Caminaron alrededor del estrado para la orquesta en el parque de la ciudad y hablaron de sus respectivas familias, sus trabajos, la escuela de él,]a de ella y de los regalos que habían recibido para Navidad. Una vez, Linnea se resbaló y él la tomó del codo y la acompañó de regreso a la casa en medio de la suave nevada y, cuando llegaron al porche, la hizo girar hacia él y le dio un gentil beso en la boca.
Ella se echó atrás.
– No lo hagas. Adrián… por favor.
– ¿De qué otro modo puedo defender mi posición? -preguntó en tono agradable, aún sin soltarla.
– Eres encantador y… y me gustas… pero… -perturbada, guardó silencio.
– ¿Pero? -el joven ladeó la cabeza.
– Pero dejé a una persona allá, en Álamo.
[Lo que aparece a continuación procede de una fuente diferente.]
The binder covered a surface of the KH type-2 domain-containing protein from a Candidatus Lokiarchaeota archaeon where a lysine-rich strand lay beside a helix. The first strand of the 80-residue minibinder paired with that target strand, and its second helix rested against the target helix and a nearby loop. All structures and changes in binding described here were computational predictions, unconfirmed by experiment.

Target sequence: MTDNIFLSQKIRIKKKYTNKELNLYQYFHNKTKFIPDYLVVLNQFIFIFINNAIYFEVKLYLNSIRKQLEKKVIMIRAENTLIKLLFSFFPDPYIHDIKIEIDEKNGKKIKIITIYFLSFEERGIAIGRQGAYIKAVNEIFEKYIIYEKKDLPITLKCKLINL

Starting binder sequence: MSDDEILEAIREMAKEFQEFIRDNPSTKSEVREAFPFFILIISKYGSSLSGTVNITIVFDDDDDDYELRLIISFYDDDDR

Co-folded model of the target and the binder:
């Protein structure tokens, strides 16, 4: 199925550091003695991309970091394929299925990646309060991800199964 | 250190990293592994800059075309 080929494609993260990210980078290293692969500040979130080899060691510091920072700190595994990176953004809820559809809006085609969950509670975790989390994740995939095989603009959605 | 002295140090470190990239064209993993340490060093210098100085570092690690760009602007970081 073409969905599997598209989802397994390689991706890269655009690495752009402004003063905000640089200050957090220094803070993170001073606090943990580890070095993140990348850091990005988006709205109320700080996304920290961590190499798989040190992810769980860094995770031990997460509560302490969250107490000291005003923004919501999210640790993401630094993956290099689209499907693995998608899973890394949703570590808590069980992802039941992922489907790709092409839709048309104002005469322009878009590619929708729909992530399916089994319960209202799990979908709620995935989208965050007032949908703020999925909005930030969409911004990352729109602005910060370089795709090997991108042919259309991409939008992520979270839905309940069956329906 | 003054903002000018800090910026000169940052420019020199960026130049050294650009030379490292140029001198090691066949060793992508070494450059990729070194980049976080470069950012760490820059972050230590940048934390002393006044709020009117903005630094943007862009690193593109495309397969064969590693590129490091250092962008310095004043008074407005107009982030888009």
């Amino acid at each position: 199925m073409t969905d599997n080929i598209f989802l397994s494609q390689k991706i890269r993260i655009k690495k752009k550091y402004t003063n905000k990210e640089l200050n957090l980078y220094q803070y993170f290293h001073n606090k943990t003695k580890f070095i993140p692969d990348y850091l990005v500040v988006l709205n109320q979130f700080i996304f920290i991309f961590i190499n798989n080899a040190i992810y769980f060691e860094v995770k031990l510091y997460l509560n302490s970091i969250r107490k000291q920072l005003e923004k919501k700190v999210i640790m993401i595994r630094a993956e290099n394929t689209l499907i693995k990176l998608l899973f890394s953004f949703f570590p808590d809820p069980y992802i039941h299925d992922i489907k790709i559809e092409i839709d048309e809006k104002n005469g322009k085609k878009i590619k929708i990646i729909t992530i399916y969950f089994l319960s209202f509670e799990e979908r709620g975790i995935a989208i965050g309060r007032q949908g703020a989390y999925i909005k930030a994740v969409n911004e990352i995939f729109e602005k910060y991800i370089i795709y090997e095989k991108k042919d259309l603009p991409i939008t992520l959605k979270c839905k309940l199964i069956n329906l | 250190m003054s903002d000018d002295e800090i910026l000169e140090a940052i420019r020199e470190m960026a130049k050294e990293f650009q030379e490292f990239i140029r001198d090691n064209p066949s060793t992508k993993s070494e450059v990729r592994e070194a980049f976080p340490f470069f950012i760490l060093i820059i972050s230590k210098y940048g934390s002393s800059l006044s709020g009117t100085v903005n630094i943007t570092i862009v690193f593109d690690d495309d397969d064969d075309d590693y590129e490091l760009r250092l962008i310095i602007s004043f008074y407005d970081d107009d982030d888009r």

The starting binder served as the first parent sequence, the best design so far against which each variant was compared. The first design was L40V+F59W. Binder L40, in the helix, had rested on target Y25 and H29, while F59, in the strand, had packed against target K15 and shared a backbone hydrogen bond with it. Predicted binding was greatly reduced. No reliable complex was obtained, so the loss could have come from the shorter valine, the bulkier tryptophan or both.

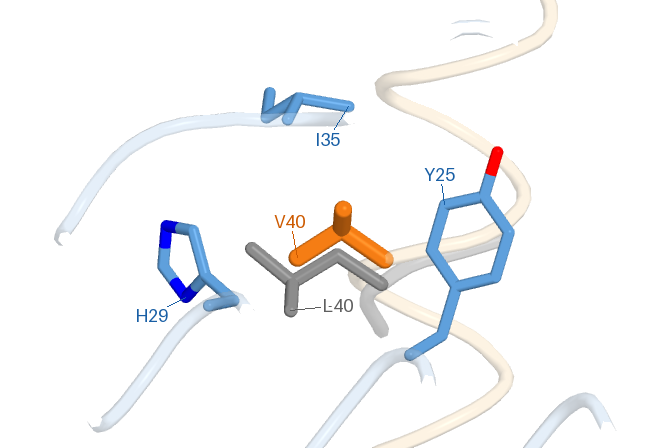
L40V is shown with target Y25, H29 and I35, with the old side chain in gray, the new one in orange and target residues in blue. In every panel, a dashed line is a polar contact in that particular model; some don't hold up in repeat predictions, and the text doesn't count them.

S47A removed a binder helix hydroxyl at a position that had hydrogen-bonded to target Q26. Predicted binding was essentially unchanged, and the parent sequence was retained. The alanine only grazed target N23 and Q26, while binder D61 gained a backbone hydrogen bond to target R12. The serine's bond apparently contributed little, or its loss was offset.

– Ah. -Se quedaron callados unos instantes. Ella miraba el pecho de él y él, el rostro de ella, hasta que preguntó-: ¿Es serio?
– Creo que sí,
– ¿Te has prometido a él?
Negó con la cabeza.
– Bueno, en ese caso, ¿qué habría de malo en que vengas conmigo a una fiesta la noche de Año Nuevo?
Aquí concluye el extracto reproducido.